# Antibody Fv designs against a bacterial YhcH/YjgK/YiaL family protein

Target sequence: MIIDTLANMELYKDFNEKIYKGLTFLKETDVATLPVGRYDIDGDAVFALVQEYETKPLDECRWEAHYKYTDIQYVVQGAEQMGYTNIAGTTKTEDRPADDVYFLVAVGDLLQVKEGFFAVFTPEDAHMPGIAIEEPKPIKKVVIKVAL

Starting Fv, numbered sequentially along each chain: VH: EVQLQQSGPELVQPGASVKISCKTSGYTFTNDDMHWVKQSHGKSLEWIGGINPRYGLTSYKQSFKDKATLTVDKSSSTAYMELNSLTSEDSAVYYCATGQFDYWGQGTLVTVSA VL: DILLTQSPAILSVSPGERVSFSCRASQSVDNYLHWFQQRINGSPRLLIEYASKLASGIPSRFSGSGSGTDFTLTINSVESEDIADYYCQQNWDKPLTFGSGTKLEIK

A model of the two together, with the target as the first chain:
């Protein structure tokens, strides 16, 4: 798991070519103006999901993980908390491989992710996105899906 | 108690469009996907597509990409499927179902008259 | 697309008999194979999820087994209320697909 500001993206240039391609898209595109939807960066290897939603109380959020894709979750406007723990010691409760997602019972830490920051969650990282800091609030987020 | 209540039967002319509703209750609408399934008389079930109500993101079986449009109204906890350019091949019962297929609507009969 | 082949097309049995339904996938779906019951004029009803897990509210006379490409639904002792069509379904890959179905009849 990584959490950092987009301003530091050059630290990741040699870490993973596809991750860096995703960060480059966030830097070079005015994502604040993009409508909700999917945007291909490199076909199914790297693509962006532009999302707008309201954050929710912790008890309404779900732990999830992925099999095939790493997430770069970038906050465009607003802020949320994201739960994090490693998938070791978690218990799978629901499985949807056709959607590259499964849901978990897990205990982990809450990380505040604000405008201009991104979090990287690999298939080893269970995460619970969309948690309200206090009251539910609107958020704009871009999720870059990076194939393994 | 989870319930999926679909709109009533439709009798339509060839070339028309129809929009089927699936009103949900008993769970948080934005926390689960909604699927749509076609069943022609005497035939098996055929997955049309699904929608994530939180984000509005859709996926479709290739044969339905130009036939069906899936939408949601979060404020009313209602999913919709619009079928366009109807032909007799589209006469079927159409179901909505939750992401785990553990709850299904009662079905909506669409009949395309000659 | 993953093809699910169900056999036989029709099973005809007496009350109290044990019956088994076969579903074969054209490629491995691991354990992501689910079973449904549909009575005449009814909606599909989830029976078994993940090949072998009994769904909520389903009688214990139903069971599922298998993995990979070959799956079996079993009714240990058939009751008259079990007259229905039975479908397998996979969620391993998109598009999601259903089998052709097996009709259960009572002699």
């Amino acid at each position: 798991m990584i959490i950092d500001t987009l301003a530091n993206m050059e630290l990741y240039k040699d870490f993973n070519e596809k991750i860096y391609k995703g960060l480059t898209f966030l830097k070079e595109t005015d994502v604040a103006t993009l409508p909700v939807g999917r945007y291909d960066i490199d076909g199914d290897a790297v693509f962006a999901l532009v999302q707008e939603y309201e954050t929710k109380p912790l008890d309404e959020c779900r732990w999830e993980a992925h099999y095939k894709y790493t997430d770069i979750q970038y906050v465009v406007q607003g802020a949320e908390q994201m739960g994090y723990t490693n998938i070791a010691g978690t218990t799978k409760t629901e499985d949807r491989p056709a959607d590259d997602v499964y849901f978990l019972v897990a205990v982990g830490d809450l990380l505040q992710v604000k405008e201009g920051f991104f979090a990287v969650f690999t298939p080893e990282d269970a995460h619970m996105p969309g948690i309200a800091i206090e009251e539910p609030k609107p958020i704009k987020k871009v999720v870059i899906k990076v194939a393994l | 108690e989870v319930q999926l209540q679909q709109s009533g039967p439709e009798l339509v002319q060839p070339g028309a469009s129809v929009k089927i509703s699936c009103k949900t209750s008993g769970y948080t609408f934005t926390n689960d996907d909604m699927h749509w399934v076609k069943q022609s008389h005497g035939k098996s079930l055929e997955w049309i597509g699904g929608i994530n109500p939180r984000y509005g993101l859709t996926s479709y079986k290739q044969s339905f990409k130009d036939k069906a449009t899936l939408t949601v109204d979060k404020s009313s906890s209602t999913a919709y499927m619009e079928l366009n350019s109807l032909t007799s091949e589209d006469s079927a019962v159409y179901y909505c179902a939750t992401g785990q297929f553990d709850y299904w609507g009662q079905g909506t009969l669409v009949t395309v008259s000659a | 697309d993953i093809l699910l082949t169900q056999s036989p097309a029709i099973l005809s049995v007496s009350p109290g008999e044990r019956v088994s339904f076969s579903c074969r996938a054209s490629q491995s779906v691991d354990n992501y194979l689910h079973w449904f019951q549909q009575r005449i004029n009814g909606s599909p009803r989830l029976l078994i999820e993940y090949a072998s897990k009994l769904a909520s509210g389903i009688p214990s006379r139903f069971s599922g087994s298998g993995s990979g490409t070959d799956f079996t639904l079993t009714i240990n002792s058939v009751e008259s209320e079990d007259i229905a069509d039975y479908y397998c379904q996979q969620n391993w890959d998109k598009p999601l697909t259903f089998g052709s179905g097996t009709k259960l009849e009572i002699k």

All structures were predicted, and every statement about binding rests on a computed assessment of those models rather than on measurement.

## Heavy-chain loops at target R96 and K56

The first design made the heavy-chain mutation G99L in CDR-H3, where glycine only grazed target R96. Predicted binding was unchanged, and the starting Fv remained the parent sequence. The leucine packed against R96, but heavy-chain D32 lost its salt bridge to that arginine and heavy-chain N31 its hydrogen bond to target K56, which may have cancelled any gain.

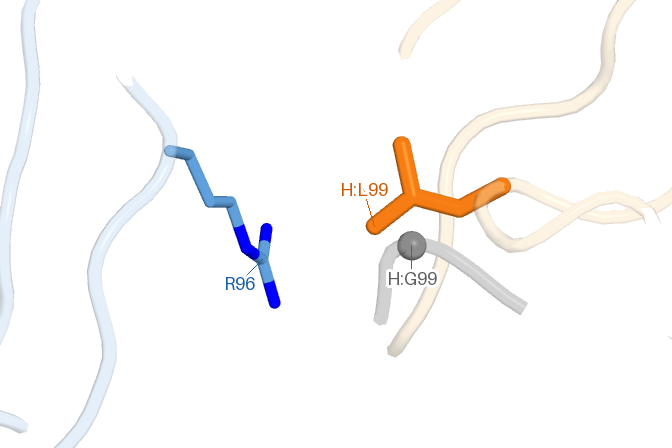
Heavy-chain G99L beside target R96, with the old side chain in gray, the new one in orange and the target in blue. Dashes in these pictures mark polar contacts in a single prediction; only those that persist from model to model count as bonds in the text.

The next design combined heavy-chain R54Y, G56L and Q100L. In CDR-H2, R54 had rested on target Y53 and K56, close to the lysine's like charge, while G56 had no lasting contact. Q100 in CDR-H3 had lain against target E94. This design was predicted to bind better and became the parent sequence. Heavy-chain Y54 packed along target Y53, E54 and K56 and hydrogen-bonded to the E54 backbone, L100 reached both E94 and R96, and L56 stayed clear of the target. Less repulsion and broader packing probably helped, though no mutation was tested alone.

☆ ☆ ☆

→ **YOUR TASK**
From the records above, copy every line that includes the word "with".

→ **ANSWER TO THE EXERCISE**
A model of the two together, with the target as the first chain:
Heavy-chain G99L beside target R96, with the old side chain in gray, the new one in orange and the target in blue. Dashes in these pictures mark polar contacts in a single prediction; only those that persist from model to model count as bonds in the text.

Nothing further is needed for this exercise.